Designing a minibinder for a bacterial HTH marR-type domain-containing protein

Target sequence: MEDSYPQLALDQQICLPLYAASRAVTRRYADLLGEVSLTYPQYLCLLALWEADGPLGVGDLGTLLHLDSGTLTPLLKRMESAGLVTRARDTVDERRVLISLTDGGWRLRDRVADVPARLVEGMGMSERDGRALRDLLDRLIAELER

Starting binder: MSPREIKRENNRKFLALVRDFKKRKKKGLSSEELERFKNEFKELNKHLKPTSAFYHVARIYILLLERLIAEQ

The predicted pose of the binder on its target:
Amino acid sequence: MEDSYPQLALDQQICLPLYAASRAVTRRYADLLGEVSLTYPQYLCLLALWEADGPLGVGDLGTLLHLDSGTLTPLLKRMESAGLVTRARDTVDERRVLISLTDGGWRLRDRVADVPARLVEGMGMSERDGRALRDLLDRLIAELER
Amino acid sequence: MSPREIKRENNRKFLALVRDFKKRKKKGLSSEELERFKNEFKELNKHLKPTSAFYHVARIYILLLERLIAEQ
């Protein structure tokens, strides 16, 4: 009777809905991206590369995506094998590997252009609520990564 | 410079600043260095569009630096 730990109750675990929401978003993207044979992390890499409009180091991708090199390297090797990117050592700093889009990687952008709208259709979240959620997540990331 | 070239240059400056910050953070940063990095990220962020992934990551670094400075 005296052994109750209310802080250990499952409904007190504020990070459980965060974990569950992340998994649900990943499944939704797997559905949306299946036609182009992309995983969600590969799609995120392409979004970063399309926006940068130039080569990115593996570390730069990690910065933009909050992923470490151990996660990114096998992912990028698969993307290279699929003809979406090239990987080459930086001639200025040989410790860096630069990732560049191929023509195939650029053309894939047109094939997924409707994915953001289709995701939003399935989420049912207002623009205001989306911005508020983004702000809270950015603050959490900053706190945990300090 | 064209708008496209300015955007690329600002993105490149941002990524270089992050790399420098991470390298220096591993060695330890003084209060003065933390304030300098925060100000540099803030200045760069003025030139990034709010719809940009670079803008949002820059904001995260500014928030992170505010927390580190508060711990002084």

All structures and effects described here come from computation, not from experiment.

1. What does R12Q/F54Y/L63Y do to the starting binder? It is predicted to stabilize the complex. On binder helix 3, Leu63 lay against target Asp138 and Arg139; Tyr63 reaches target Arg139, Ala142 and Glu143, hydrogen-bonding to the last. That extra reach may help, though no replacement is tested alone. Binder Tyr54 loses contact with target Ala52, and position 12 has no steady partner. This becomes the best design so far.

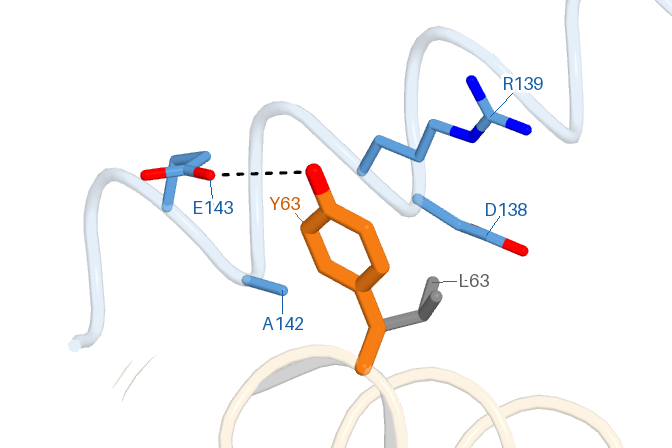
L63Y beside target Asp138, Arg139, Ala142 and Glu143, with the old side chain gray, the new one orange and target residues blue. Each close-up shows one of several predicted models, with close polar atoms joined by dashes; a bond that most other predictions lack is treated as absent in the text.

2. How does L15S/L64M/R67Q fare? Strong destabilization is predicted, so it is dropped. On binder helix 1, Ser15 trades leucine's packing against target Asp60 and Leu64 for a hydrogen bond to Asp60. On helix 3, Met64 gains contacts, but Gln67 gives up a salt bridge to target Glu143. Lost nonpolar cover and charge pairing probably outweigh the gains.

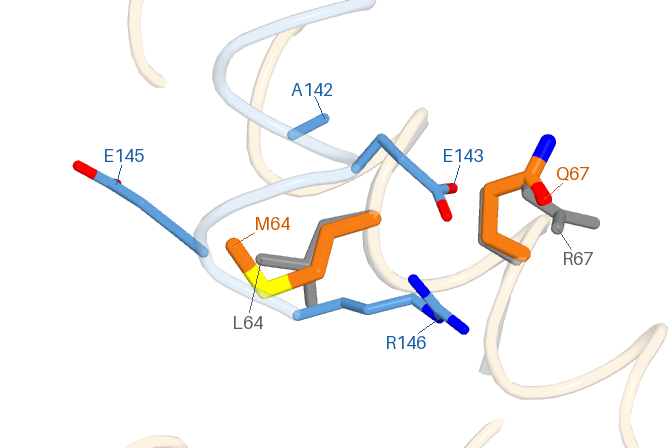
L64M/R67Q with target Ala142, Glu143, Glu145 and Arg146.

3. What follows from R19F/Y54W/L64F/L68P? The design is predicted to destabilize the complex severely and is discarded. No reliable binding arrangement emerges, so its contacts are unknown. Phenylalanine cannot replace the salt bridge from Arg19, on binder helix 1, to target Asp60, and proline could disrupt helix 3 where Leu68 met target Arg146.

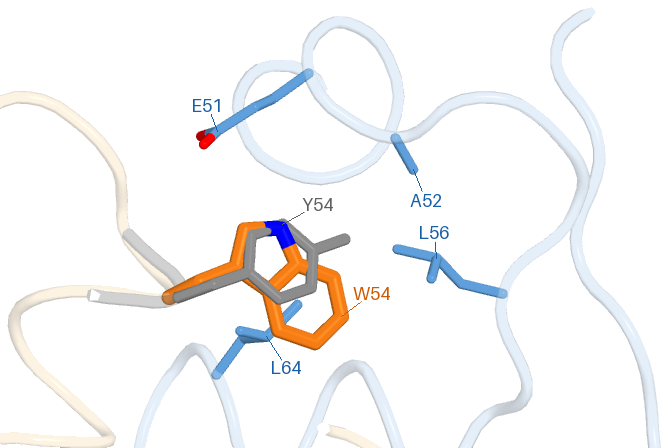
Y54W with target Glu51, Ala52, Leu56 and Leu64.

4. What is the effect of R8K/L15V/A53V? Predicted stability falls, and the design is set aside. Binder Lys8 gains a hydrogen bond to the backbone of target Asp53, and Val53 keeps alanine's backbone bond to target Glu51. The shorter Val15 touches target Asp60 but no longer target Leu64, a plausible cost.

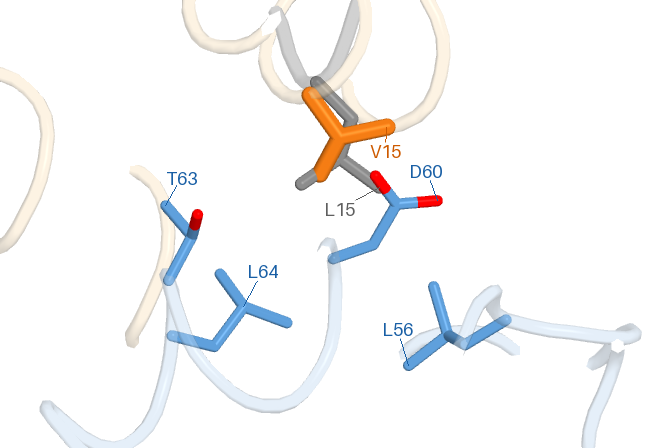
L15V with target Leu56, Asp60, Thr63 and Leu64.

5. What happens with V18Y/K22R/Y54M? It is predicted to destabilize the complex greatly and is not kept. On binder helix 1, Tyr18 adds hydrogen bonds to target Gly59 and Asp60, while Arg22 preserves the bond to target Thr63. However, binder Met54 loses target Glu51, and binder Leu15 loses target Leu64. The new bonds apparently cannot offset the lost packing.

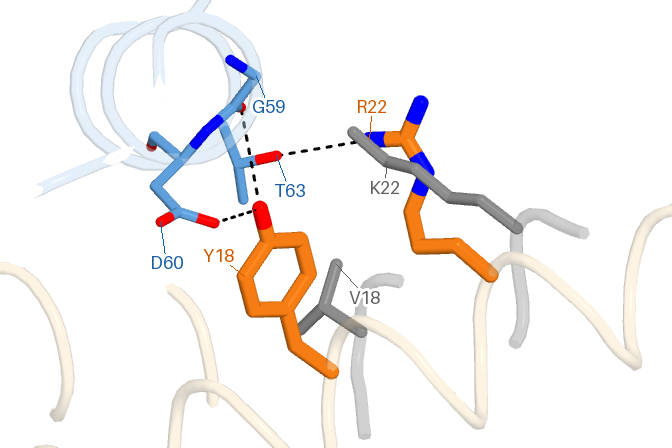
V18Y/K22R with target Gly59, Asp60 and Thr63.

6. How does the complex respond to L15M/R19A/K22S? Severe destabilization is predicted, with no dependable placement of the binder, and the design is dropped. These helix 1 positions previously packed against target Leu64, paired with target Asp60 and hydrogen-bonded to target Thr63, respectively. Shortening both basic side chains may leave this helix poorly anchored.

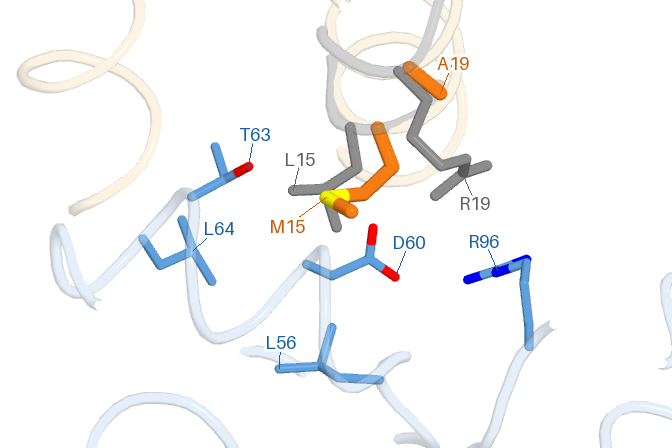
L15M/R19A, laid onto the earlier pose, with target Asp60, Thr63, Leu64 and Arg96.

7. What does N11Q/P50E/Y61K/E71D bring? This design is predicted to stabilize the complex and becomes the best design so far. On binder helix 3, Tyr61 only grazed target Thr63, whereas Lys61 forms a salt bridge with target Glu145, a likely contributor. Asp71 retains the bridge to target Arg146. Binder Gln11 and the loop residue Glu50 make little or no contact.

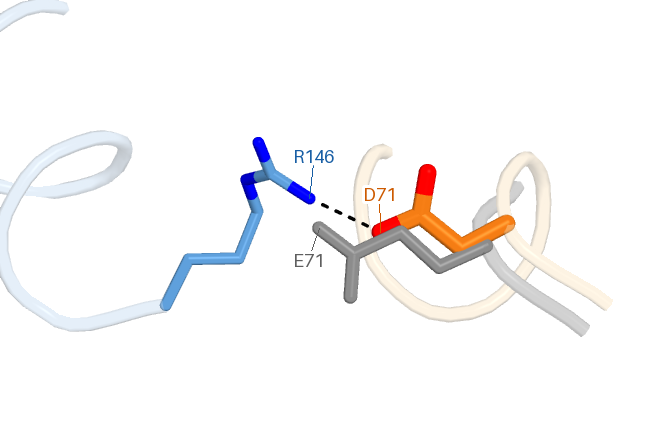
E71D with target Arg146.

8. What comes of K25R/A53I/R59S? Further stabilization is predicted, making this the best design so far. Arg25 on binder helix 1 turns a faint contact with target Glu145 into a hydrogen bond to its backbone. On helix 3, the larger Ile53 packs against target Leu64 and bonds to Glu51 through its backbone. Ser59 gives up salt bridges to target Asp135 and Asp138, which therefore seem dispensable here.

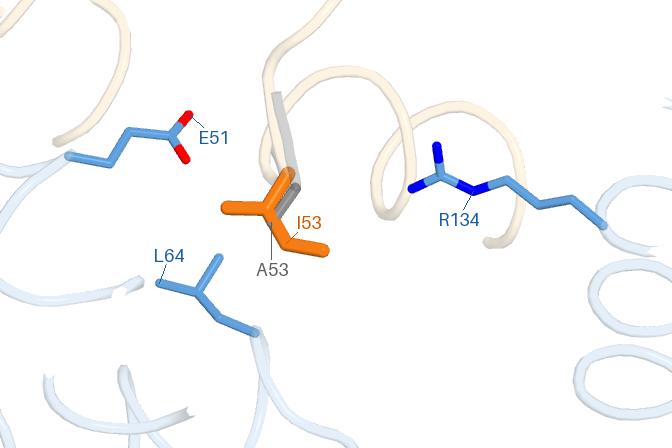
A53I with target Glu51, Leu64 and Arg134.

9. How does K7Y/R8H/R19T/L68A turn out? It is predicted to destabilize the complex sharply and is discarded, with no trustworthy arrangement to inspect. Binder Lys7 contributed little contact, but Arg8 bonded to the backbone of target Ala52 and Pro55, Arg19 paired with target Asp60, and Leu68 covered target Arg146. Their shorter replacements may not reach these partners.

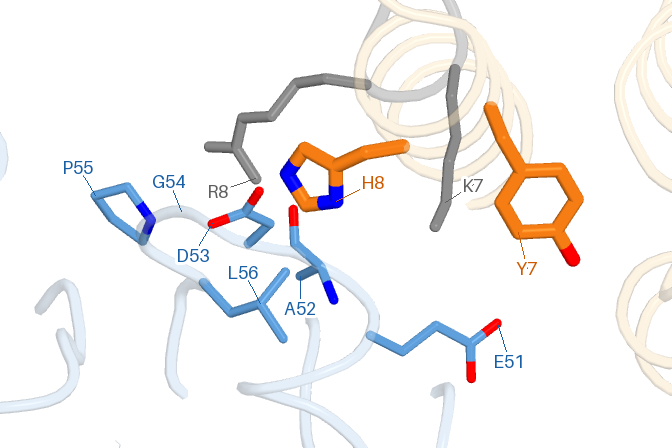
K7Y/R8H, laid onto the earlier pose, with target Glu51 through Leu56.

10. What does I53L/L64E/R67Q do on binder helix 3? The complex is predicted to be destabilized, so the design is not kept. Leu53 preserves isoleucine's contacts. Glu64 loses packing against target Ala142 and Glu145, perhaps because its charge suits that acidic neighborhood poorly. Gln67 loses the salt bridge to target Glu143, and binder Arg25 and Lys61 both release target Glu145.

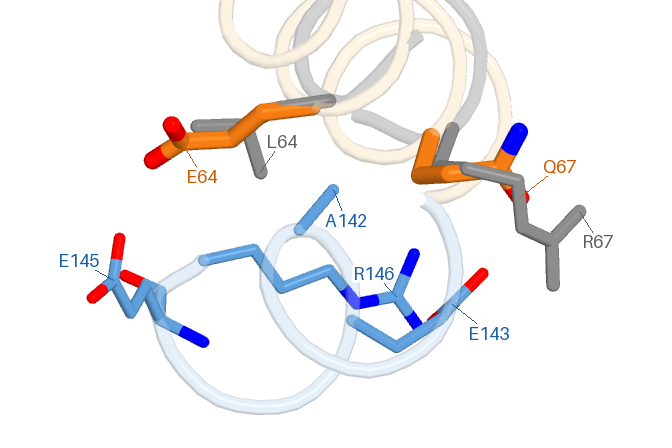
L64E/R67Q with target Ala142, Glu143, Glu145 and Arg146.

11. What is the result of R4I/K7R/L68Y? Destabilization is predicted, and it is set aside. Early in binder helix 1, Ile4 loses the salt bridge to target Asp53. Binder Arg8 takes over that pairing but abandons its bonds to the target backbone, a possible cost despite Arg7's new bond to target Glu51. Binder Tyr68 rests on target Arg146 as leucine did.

□ □ □ □ □ □ □

**Work item**
For the data above, set down exactly the lines from the line with "6. How does" to the line with "A53I with target Glu51, Leu64 and Arg134.", both included, leaving pictures out.

**Response area**
6. How does the complex respond to L15M/R19A/K22S? Severe destabilization is predicted, with no dependable placement of the binder, and the design is dropped. These helix 1 positions previously packed against target Leu64, paired with target Asp60 and hydrogen-bonded to target Thr63, respectively. Shortening both basic side chains may leave this helix poorly anchored.

L15M/R19A, laid onto the earlier pose, with target Asp60, Thr63, Leu64 and Arg96.

7. What does N11Q/P50E/Y61K/E71D bring? This design is predicted to stabilize the complex and becomes the best design so far. On binder helix 3, Tyr61 only grazed target Thr63, whereas Lys61 forms a salt bridge with target Glu145, a likely contributor. Asp71 retains the bridge to target Arg146. Binder Gln11 and the loop residue Glu50 make little or no contact.

E71D with target Arg146.

8. What comes of K25R/A53I/R59S? Further stabilization is predicted, making this the best design so far. Arg25 on binder helix 1 turns a faint contact with target Glu145 into a hydrogen bond to its backbone. On helix 3, the larger Ile53 packs against target Leu64 and bonds to Glu51 through its backbone. Ser59 gives up salt bridges to target Asp135 and Asp138, which therefore seem dispensable here.

A53I with target Glu51, Leu64 and Arg134.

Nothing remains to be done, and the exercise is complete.